» EXERCISE DIRECTIONS: Determine how many lines in the data below contain "putative" and write only that number.

##### PROVIDED RECORDS

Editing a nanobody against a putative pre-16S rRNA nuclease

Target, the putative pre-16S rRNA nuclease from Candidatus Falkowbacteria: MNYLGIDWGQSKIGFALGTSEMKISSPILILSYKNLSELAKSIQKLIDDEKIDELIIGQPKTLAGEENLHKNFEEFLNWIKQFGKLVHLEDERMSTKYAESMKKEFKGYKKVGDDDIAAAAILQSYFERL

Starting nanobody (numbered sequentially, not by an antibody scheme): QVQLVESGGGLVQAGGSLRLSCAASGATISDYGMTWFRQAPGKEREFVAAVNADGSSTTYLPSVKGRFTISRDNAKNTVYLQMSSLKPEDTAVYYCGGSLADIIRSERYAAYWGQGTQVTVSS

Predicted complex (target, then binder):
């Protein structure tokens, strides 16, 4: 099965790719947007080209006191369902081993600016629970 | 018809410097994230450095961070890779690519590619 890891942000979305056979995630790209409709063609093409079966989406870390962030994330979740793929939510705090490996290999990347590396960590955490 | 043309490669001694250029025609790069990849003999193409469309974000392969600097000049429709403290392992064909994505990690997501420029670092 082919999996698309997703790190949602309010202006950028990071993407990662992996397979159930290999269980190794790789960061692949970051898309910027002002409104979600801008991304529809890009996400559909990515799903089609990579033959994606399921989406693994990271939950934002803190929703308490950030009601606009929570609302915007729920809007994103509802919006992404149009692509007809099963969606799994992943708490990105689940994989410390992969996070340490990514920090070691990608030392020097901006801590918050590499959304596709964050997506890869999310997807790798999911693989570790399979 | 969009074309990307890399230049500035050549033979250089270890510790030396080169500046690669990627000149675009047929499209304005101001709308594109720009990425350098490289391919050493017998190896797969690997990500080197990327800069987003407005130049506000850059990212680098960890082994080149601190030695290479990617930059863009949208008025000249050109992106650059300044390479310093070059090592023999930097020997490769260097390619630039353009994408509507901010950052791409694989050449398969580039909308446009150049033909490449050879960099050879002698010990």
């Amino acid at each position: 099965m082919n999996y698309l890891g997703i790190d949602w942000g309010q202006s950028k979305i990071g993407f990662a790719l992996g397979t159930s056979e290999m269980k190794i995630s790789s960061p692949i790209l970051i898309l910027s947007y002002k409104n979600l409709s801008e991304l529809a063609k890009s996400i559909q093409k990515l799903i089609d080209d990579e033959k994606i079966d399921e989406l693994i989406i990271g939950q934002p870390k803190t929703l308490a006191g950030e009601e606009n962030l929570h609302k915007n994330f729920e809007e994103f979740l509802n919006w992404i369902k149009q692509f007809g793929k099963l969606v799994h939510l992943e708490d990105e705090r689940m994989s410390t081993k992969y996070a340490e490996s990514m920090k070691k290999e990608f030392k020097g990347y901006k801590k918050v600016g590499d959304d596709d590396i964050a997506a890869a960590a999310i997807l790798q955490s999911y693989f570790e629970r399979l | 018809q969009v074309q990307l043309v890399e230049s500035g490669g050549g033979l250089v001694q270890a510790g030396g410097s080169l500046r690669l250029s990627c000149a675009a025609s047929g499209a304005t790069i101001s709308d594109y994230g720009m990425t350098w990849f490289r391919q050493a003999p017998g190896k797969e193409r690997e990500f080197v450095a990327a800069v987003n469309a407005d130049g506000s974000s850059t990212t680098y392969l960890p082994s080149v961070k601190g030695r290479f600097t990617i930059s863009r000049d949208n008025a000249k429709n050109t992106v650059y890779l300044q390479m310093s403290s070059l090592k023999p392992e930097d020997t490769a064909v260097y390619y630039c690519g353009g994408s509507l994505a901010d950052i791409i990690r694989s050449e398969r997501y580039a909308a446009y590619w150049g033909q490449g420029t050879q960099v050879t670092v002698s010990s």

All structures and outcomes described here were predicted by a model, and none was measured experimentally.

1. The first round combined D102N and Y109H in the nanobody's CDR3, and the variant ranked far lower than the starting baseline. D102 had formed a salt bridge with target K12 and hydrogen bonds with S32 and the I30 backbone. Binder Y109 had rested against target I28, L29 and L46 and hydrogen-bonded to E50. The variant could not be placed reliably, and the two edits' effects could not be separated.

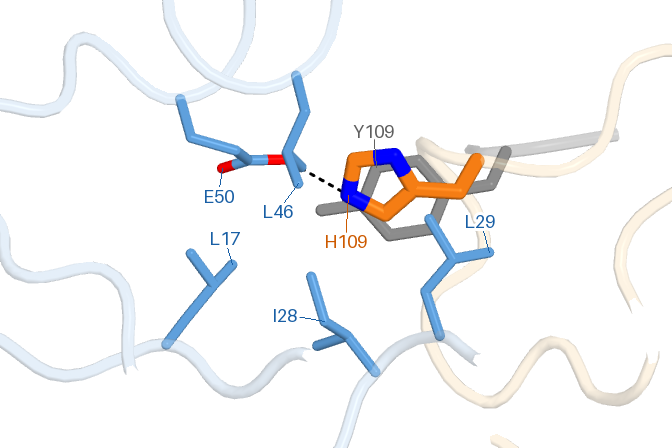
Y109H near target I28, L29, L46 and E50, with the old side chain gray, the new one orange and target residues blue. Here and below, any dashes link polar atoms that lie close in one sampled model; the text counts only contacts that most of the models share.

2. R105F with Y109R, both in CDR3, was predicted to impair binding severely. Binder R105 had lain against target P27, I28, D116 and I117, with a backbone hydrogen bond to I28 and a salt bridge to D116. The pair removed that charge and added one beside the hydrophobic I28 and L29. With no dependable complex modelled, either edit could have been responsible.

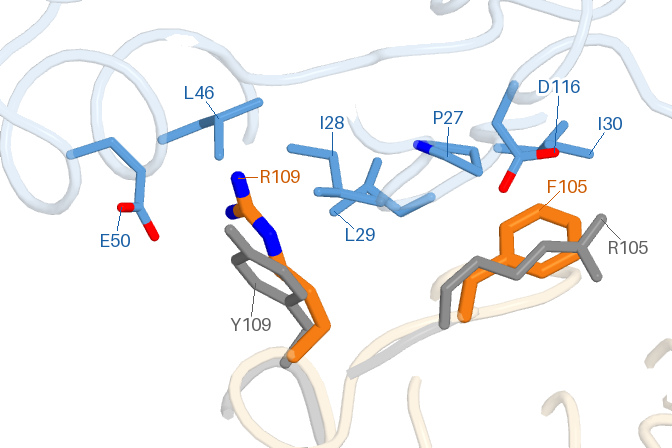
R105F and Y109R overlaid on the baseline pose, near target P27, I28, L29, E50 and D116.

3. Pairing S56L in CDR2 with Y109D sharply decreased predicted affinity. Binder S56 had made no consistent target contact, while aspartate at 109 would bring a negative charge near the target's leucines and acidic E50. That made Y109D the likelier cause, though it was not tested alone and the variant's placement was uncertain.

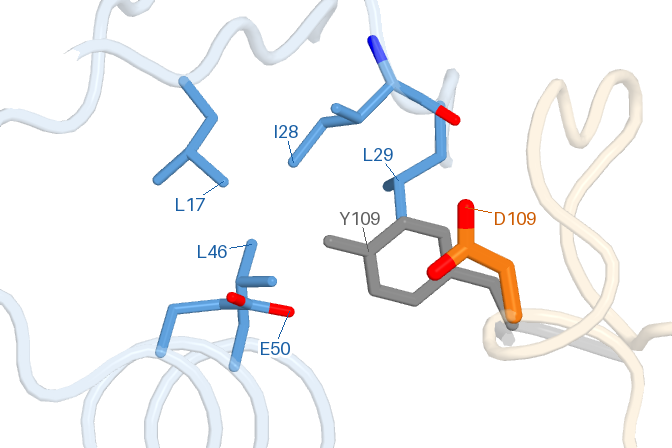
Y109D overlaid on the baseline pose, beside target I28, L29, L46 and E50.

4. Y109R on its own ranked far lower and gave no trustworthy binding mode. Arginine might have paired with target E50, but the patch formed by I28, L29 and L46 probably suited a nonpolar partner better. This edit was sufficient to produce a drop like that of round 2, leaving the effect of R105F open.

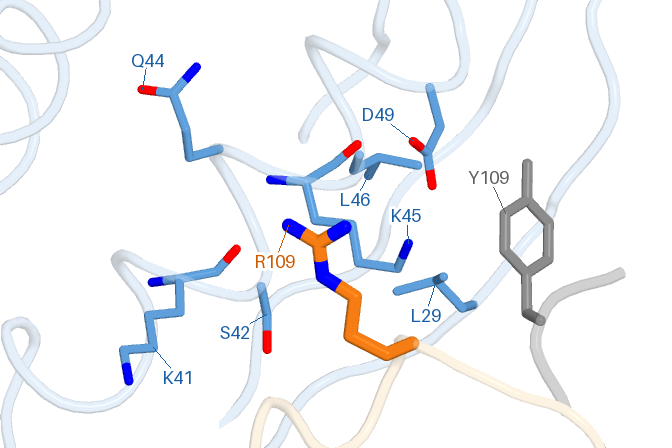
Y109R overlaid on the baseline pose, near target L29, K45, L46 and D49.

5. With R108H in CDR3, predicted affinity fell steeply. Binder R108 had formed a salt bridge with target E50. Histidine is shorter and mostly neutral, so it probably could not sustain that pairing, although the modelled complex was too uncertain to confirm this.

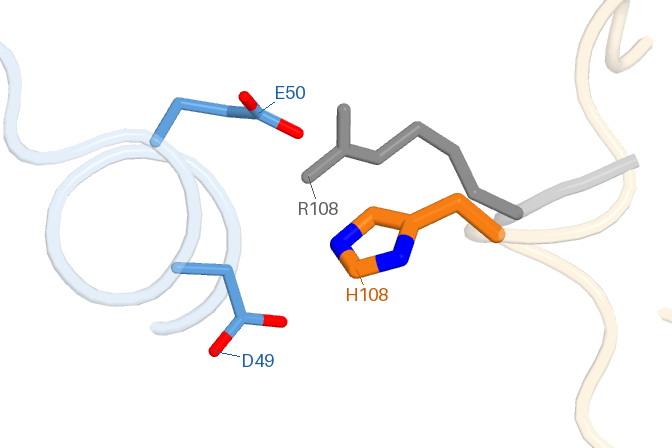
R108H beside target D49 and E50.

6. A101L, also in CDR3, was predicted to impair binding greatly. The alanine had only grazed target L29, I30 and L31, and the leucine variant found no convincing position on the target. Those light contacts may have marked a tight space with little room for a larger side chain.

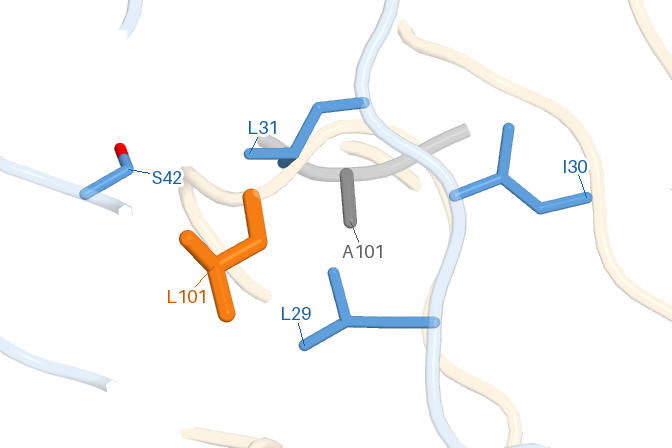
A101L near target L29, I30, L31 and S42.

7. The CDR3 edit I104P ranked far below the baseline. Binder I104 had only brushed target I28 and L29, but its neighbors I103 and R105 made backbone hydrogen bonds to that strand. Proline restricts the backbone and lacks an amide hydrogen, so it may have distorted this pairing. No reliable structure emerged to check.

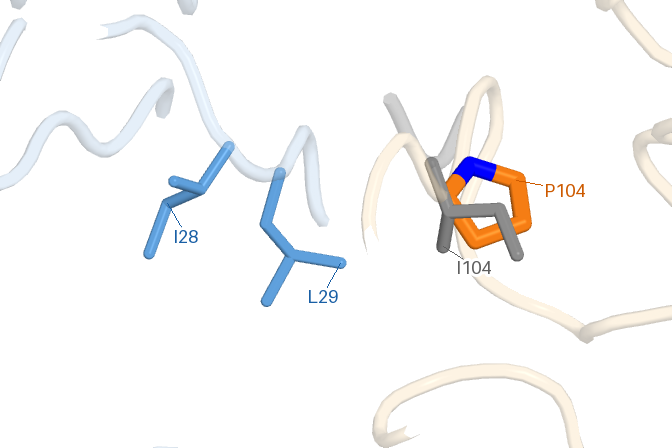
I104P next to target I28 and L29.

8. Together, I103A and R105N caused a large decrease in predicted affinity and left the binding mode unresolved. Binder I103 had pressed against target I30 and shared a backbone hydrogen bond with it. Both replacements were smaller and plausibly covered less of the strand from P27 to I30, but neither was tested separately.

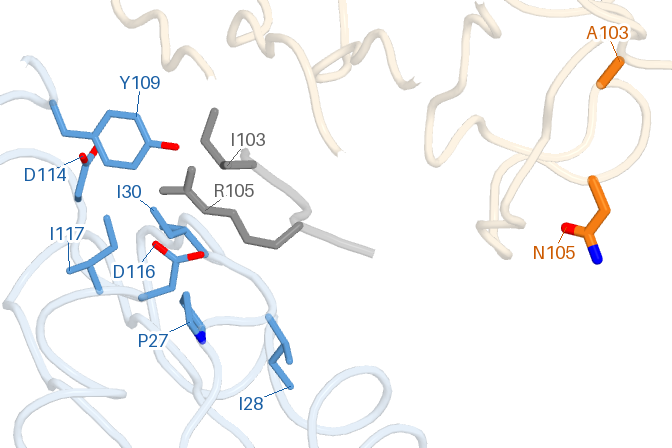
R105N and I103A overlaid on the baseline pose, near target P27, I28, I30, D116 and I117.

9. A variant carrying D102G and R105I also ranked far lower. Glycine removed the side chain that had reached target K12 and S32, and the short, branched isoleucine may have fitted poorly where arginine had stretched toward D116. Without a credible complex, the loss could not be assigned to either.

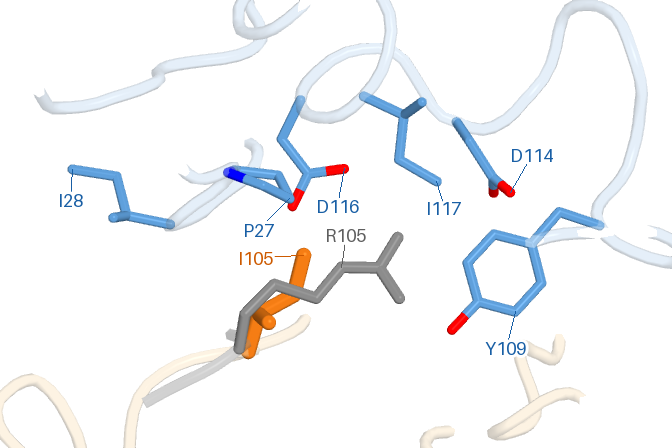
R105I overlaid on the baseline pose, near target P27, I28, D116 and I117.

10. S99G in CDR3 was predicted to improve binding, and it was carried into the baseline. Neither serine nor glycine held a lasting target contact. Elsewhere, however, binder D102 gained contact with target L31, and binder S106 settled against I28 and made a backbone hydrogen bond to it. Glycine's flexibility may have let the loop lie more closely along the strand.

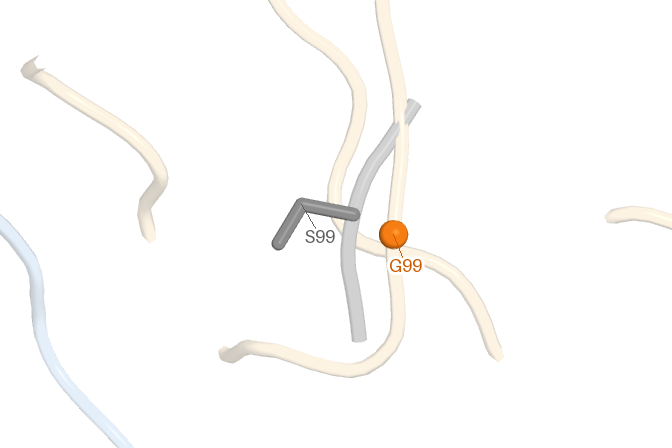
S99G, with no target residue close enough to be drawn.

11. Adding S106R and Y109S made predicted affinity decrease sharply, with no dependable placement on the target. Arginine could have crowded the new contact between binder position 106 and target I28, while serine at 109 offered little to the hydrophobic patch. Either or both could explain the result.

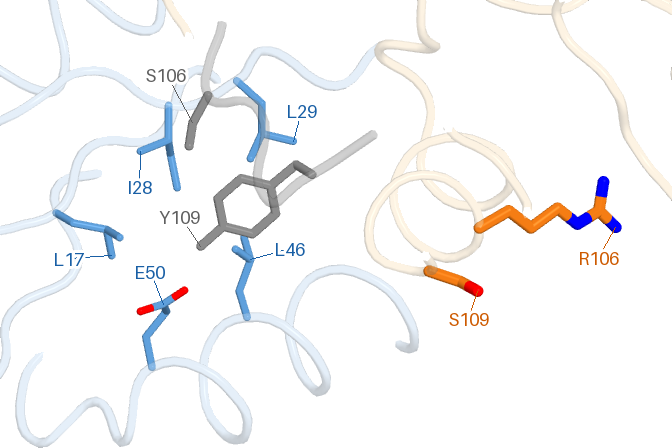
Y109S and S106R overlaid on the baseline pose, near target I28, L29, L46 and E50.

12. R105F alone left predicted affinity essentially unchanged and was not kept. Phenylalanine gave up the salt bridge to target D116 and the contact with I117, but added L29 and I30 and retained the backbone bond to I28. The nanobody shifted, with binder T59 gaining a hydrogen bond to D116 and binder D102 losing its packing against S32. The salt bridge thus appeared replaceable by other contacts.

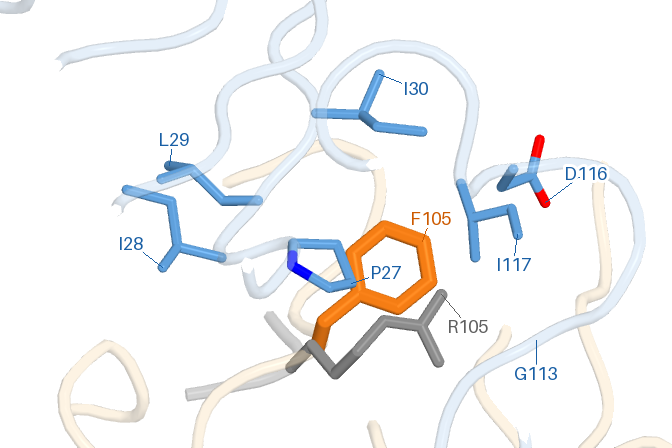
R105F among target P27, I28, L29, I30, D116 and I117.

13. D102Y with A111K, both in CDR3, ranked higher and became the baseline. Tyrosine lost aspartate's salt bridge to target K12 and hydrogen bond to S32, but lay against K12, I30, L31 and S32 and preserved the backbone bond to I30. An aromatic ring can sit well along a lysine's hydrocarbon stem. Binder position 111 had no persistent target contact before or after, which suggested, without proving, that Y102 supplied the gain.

##########

» REPLY: 2